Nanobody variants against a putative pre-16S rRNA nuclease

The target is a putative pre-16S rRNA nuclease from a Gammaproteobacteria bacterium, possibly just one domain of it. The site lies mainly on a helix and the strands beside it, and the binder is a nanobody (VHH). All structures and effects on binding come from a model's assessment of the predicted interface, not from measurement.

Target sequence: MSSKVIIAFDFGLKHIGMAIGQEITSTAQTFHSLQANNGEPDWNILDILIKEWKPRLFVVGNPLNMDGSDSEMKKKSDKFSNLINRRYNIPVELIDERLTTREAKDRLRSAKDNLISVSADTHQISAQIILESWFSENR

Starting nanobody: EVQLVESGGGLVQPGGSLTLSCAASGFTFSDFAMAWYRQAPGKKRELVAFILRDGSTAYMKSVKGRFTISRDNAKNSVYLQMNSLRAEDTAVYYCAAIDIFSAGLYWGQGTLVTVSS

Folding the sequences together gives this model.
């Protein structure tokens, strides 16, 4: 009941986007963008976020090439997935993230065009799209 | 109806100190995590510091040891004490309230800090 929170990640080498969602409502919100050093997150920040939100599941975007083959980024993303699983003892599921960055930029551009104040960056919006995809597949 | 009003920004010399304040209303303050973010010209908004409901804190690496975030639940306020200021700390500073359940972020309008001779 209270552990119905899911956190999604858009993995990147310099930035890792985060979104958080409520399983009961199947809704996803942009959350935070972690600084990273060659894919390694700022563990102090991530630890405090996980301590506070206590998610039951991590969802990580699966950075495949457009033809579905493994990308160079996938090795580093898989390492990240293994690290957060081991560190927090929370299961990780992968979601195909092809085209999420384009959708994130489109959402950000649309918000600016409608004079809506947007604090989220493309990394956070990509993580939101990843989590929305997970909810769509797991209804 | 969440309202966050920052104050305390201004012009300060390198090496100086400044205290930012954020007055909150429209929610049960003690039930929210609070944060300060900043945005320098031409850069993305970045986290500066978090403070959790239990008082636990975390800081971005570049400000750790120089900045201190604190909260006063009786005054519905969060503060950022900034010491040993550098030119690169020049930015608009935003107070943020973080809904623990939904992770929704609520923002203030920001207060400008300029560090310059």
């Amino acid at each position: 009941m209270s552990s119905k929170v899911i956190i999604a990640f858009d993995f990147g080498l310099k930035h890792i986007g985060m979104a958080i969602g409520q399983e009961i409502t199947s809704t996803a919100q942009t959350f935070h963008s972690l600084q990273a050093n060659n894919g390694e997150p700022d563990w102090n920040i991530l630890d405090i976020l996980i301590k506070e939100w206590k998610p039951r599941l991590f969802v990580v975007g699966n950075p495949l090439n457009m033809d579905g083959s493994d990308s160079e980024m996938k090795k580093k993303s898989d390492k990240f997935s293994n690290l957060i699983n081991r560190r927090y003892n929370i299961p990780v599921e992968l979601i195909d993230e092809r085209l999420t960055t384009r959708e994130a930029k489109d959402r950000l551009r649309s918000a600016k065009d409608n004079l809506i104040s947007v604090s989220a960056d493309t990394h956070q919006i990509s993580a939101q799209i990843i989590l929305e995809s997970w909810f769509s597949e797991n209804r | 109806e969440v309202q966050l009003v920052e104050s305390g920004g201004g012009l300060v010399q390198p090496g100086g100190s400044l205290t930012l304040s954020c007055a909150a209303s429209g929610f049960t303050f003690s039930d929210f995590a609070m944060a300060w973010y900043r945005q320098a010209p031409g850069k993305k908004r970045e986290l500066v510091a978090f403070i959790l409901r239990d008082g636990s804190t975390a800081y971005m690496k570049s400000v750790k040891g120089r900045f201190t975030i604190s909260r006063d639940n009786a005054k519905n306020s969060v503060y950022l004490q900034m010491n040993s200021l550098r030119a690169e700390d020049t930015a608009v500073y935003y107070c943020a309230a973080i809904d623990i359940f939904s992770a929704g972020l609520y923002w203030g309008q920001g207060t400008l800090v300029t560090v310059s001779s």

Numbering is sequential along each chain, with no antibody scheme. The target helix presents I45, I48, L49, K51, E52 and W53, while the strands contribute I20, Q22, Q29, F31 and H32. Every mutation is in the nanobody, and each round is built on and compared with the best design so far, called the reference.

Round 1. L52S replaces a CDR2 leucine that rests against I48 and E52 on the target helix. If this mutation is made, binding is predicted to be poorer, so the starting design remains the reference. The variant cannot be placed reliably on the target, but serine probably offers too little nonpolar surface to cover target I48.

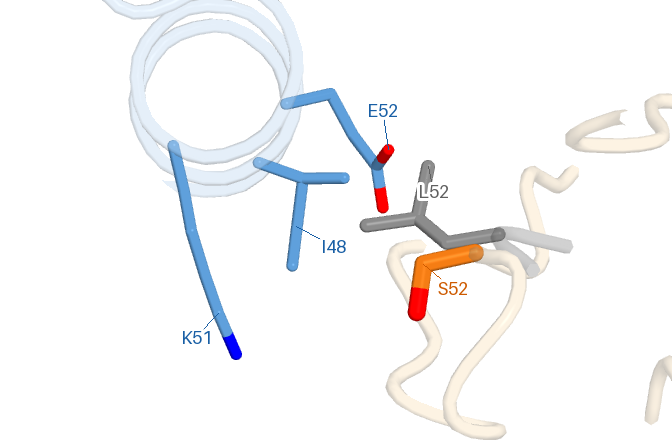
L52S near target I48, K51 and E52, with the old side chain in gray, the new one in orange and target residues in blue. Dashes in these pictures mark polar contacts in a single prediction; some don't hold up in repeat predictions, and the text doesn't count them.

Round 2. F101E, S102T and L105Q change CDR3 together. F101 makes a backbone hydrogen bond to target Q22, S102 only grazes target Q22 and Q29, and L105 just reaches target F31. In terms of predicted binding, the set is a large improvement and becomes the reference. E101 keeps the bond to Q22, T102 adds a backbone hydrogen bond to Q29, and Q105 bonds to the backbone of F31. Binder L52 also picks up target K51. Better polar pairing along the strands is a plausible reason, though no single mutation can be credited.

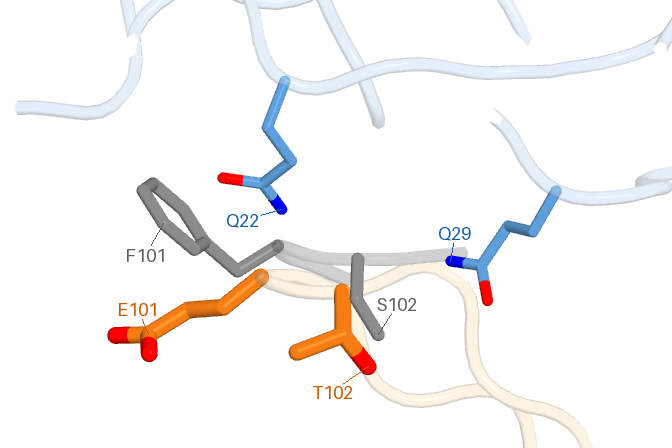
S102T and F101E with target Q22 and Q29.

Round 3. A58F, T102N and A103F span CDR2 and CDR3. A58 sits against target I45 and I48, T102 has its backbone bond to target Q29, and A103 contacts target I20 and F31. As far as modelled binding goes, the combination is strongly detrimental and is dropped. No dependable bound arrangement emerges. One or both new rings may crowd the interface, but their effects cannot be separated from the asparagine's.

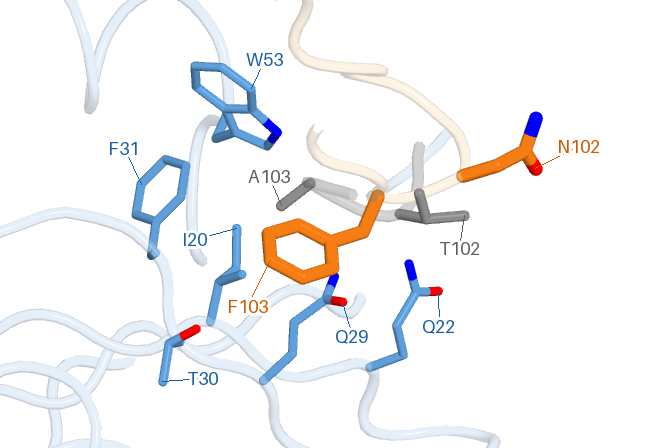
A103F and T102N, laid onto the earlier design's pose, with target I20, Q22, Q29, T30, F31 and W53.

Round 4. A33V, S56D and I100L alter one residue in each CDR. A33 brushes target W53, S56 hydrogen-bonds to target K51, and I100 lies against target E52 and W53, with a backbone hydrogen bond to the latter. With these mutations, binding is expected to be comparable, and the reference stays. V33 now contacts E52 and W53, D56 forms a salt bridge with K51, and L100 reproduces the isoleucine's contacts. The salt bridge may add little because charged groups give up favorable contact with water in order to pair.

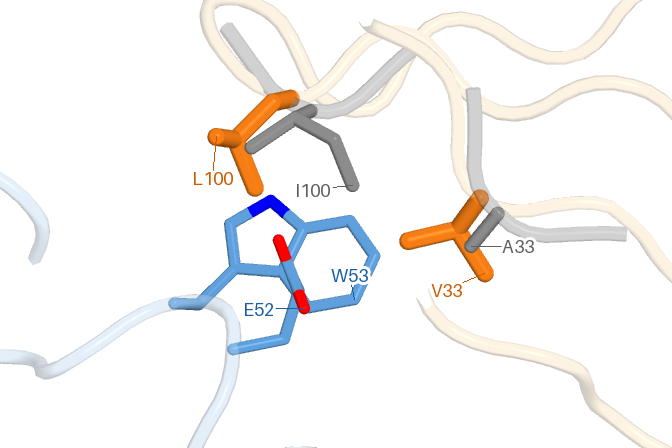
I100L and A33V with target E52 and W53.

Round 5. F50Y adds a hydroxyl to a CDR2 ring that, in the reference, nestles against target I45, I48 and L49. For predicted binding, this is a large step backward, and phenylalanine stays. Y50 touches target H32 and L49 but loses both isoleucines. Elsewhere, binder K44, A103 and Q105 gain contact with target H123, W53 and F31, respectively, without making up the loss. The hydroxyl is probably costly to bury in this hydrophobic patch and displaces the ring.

______________________________

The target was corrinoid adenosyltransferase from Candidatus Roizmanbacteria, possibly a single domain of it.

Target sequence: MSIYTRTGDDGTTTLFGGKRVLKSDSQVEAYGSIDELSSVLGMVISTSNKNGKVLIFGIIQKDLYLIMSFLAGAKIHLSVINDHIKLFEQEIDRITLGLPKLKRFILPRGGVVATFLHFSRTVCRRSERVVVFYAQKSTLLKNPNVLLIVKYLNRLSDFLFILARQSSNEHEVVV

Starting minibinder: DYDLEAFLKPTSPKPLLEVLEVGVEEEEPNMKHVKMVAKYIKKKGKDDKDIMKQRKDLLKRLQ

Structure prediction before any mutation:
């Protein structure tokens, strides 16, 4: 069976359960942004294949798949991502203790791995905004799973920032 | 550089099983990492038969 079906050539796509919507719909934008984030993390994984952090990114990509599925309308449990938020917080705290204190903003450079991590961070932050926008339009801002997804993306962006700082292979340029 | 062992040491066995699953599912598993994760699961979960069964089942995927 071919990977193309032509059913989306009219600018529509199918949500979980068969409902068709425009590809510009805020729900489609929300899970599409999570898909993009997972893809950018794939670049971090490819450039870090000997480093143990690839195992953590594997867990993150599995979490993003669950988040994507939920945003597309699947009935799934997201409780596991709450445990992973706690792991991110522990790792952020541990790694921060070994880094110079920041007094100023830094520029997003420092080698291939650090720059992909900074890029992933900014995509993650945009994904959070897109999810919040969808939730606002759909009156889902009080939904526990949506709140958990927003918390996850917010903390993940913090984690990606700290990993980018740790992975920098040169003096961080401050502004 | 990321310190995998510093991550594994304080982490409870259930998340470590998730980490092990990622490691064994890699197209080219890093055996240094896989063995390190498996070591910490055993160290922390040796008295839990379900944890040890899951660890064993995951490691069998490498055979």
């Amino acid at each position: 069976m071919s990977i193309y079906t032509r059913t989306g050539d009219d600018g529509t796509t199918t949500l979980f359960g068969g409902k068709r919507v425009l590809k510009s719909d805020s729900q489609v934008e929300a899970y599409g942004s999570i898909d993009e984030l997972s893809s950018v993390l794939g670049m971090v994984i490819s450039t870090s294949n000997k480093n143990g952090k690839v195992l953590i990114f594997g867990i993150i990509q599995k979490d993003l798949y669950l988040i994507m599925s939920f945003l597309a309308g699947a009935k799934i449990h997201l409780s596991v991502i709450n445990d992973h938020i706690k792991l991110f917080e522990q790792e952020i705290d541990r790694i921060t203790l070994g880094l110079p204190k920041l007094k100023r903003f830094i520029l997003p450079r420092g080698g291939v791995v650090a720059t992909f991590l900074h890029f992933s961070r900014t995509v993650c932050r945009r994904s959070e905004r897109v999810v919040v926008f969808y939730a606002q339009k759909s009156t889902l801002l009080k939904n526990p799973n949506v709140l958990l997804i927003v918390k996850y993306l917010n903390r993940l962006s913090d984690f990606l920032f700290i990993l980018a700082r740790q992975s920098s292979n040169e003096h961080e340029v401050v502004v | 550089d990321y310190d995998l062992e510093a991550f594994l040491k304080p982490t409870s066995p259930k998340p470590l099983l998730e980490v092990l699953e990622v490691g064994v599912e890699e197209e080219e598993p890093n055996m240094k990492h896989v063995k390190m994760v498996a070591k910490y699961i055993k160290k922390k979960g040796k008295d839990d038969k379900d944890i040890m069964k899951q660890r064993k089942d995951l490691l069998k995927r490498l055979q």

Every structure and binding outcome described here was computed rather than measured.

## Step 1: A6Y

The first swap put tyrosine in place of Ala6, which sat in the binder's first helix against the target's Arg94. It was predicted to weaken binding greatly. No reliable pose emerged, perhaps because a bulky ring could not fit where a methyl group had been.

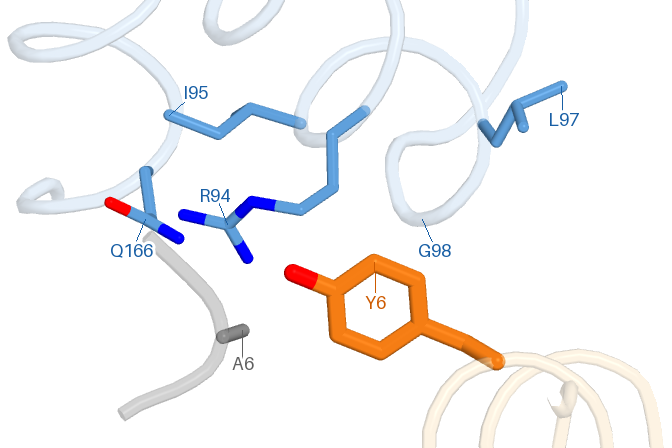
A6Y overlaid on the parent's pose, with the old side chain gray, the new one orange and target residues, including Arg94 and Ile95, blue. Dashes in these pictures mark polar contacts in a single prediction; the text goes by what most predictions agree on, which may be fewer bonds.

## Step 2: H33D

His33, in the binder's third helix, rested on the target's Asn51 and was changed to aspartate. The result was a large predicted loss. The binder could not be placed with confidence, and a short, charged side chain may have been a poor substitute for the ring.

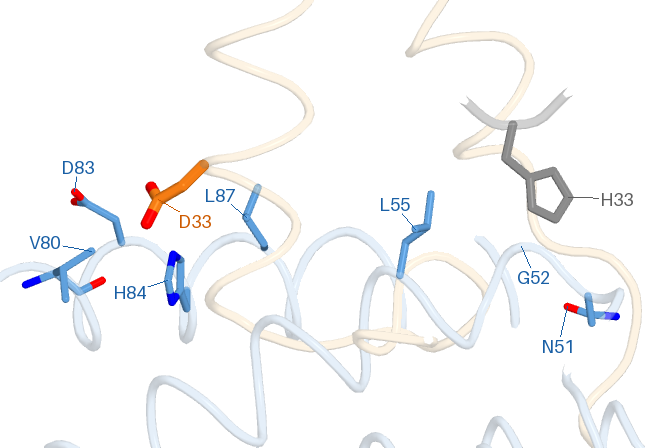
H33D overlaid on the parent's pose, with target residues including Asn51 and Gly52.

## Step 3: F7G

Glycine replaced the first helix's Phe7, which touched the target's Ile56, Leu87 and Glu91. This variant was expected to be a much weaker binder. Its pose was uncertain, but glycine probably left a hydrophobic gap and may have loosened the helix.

______________________________

* [TASK ITEM] Please give back exactly the lines of this listing beginning at the line with "The target was" and ending with the line with "Structure prediction before", both included, and nothing else.

* [FINISHED EXERCISE]
The target was corrinoid adenosyltransferase from Candidatus Roizmanbacteria, possibly a single domain of it.

Target sequence: MSIYTRTGDDGTTTLFGGKRVLKSDSQVEAYGSIDELSSVLGMVISTSNKNGKVLIFGIIQKDLYLIMSFLAGAKIHLSVINDHIKLFEQEIDRITLGLPKLKRFILPRGGVVATFLHFSRTVCRRSERVVVFYAQKSTLLKNPNVLLIVKYLNRLSDFLFILARQSSNEHEVVV

Starting minibinder: DYDLEAFLKPTSPKPLLEVLEVGVEEEEPNMKHVKMVAKYIKKKGKDDKDIMKQRKDLLKRLQ

Structure prediction before any mutation:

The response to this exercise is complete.